# WHAT YOU WILL DO
Beginning with the first line, please return the entries exactly through the line that contains "Structure prediction before", and leave out all later lines.
[DATA EXTRACTS Boundary: Start]
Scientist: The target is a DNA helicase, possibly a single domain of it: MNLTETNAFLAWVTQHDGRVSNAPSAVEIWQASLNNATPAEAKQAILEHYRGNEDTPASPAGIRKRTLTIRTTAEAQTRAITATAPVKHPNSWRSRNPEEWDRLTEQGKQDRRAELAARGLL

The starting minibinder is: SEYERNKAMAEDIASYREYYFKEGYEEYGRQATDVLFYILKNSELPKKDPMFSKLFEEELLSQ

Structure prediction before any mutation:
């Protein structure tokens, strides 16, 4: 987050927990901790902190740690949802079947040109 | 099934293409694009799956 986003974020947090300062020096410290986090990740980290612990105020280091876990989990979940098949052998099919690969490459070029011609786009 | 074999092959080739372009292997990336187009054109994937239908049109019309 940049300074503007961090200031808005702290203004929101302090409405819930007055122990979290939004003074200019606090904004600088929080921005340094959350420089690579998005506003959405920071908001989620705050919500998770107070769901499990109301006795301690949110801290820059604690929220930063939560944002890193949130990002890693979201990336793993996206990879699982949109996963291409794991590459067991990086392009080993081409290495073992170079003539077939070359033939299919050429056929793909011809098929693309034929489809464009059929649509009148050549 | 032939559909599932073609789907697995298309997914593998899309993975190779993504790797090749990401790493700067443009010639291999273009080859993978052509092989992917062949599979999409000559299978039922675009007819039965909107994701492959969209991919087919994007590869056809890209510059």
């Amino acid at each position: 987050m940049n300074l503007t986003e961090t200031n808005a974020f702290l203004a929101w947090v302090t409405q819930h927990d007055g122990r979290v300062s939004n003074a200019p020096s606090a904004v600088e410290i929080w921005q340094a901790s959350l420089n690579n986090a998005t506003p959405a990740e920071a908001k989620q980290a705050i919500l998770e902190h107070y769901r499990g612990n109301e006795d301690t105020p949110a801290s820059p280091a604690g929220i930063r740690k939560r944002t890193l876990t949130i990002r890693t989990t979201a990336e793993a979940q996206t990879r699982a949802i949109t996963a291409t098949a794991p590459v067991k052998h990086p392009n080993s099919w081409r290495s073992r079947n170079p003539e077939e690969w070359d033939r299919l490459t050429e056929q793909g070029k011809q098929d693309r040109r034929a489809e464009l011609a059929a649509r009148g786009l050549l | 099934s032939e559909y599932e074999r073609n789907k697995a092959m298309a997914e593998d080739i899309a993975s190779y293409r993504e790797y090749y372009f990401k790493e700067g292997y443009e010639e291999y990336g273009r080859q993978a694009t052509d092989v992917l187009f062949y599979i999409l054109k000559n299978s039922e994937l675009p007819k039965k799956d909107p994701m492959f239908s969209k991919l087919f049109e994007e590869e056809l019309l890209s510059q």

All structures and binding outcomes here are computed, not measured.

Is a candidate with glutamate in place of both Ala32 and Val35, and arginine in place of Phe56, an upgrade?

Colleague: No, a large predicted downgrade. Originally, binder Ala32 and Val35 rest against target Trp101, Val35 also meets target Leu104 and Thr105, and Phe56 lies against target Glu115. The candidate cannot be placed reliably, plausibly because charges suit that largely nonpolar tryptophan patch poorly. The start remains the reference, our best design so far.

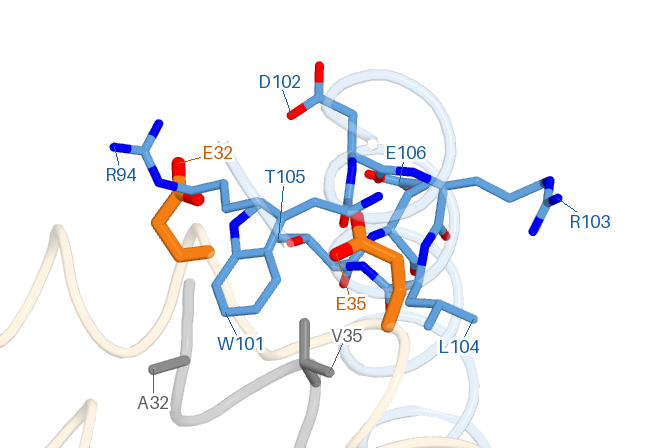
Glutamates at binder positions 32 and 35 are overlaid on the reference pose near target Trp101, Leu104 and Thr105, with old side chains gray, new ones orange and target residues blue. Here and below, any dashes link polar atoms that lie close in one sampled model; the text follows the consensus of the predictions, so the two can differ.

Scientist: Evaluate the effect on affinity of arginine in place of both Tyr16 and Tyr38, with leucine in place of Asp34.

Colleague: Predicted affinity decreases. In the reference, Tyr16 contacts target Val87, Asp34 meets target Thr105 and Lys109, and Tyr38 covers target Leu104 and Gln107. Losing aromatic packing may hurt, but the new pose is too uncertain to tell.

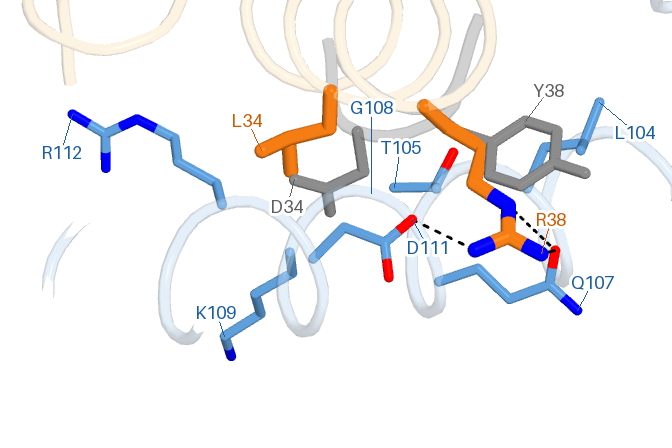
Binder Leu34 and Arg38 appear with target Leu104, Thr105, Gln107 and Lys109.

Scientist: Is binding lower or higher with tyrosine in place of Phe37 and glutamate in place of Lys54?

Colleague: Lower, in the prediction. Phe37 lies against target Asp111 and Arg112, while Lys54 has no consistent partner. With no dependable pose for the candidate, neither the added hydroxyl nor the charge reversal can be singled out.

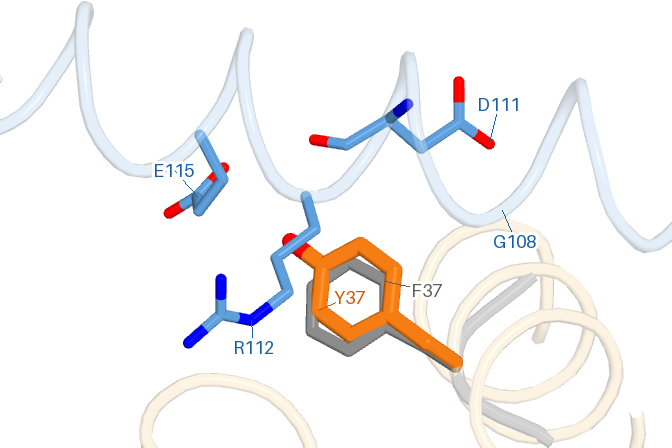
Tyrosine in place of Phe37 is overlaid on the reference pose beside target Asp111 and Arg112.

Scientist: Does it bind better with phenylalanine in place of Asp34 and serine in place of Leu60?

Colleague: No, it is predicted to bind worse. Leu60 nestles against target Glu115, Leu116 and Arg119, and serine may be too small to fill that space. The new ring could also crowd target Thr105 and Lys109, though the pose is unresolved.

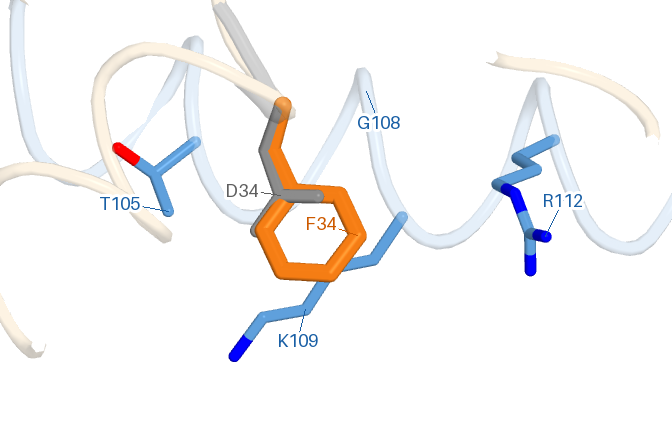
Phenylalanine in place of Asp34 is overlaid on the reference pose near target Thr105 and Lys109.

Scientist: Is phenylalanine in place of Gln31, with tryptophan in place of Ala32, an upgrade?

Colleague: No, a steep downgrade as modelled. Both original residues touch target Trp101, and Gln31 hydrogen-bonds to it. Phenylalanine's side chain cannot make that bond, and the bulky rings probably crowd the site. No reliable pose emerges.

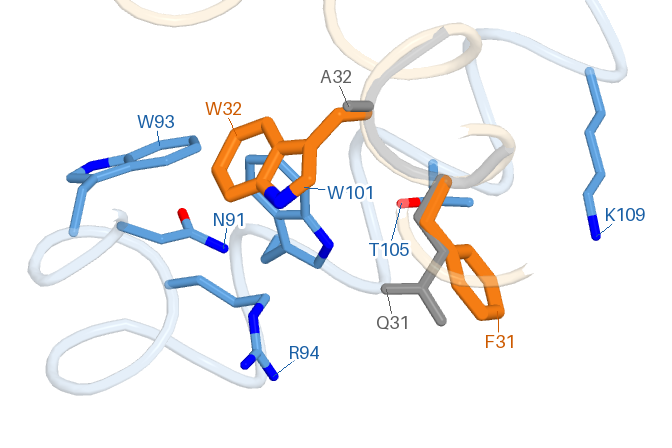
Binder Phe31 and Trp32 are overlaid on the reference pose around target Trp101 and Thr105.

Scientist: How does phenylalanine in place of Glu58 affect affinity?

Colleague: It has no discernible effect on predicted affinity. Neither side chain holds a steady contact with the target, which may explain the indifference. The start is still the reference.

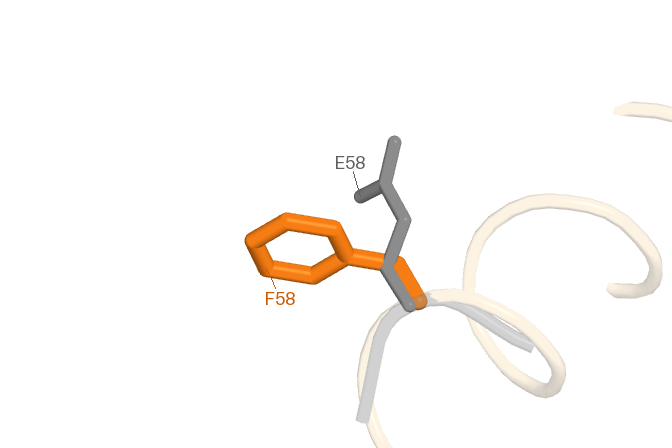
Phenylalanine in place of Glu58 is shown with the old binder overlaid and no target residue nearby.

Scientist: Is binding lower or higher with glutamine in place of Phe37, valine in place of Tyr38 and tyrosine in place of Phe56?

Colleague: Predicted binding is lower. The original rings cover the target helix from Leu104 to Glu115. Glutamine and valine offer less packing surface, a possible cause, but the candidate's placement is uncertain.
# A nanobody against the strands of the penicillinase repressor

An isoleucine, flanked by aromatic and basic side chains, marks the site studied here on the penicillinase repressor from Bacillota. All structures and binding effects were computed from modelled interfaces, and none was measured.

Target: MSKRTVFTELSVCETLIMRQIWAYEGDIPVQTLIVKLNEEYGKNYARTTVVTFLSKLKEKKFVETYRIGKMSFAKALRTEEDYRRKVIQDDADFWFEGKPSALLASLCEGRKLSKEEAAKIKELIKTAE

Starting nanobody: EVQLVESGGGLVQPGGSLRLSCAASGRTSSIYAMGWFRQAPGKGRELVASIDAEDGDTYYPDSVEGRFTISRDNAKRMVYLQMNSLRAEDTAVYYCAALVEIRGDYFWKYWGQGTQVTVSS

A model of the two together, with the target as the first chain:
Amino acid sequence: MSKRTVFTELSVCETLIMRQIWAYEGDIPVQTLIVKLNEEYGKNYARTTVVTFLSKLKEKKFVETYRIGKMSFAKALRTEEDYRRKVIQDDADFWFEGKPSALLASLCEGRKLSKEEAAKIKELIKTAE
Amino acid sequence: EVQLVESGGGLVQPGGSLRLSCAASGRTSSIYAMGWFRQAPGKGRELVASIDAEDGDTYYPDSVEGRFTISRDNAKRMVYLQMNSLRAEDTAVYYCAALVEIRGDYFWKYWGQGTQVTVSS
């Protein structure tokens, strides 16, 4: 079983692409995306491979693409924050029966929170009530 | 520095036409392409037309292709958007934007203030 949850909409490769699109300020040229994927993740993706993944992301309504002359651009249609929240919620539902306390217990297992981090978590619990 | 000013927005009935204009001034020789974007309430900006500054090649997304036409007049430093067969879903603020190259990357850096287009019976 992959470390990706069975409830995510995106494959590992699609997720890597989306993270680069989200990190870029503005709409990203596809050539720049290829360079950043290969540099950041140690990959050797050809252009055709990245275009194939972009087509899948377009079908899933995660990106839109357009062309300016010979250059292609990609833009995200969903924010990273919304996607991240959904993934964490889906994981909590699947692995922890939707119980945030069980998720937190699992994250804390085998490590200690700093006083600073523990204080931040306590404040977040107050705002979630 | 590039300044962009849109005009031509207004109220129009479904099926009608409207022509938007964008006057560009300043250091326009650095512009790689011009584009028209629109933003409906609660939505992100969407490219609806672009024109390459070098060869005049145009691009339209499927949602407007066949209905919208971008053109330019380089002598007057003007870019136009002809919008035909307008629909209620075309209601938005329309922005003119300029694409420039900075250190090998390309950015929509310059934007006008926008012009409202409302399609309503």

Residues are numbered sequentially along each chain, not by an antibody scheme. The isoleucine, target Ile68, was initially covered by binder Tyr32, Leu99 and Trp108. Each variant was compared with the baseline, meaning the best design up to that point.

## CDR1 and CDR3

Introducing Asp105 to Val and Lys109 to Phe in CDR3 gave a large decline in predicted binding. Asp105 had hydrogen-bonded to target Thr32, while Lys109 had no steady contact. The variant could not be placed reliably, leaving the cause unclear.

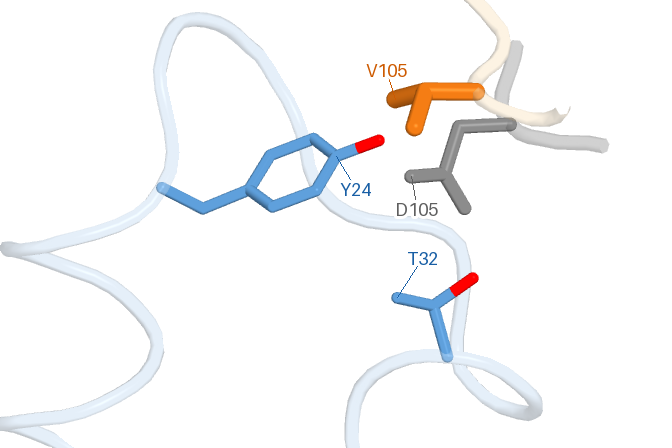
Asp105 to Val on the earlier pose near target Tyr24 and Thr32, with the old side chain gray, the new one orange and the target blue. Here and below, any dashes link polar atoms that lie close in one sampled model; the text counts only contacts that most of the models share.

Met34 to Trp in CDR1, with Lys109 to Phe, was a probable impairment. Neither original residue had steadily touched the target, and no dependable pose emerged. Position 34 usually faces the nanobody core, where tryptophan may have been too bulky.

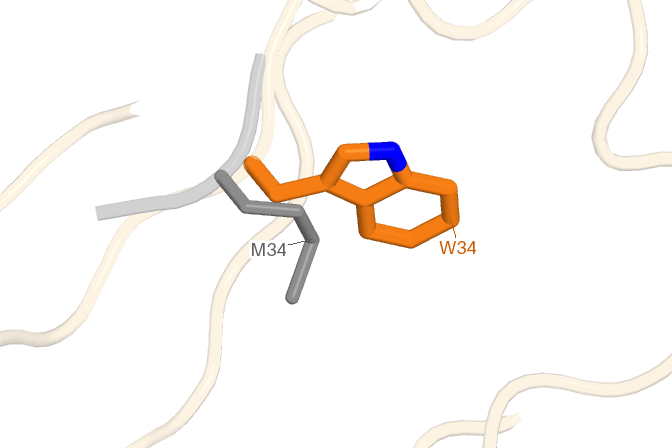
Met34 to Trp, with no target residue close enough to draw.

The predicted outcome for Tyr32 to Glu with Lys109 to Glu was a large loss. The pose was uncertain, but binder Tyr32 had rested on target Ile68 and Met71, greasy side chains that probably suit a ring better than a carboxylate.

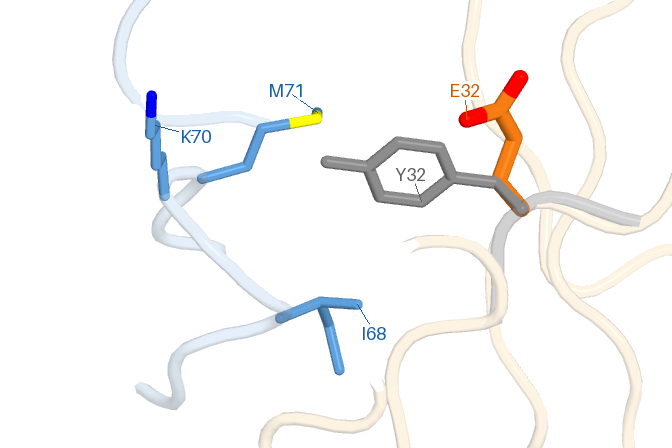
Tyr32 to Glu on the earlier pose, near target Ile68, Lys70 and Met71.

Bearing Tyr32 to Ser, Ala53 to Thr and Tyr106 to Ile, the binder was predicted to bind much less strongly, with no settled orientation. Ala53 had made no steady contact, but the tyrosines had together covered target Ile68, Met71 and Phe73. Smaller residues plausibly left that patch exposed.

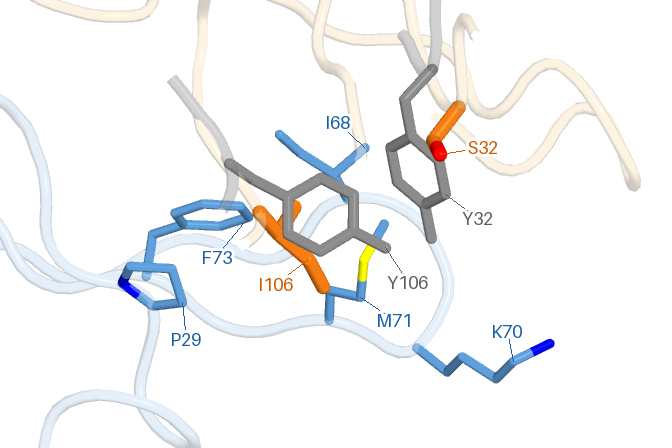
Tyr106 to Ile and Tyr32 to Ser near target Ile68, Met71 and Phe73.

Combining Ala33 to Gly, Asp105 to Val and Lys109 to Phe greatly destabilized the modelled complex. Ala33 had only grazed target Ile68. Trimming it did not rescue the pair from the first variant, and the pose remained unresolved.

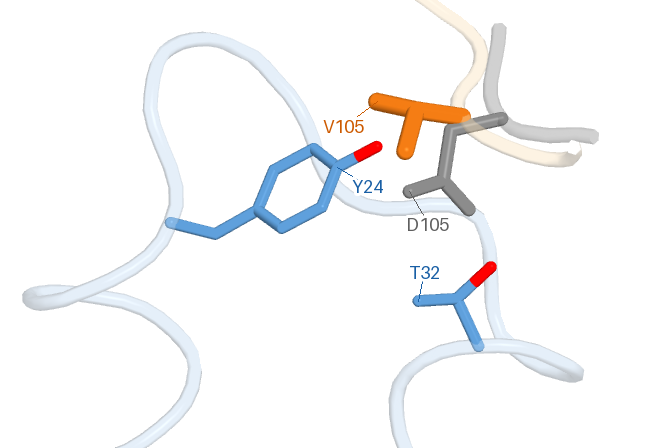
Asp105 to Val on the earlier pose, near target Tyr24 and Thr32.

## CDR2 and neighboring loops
[DATA EXTRACTS Boundary: End]
# RESPONSE BOX
Scientist: The target is a DNA helicase, possibly a single domain of it: MNLTETNAFLAWVTQHDGRVSNAPSAVEIWQASLNNATPAEAKQAILEHYRGNEDTPASPAGIRKRTLTIRTTAEAQTRAITATAPVKHPNSWRSRNPEEWDRLTEQGKQDRRAELAARGLL

The starting minibinder is: SEYERNKAMAEDIASYREYYFKEGYEEYGRQATDVLFYILKNSELPKKDPMFSKLFEEELLSQ

Structure prediction before any mutation:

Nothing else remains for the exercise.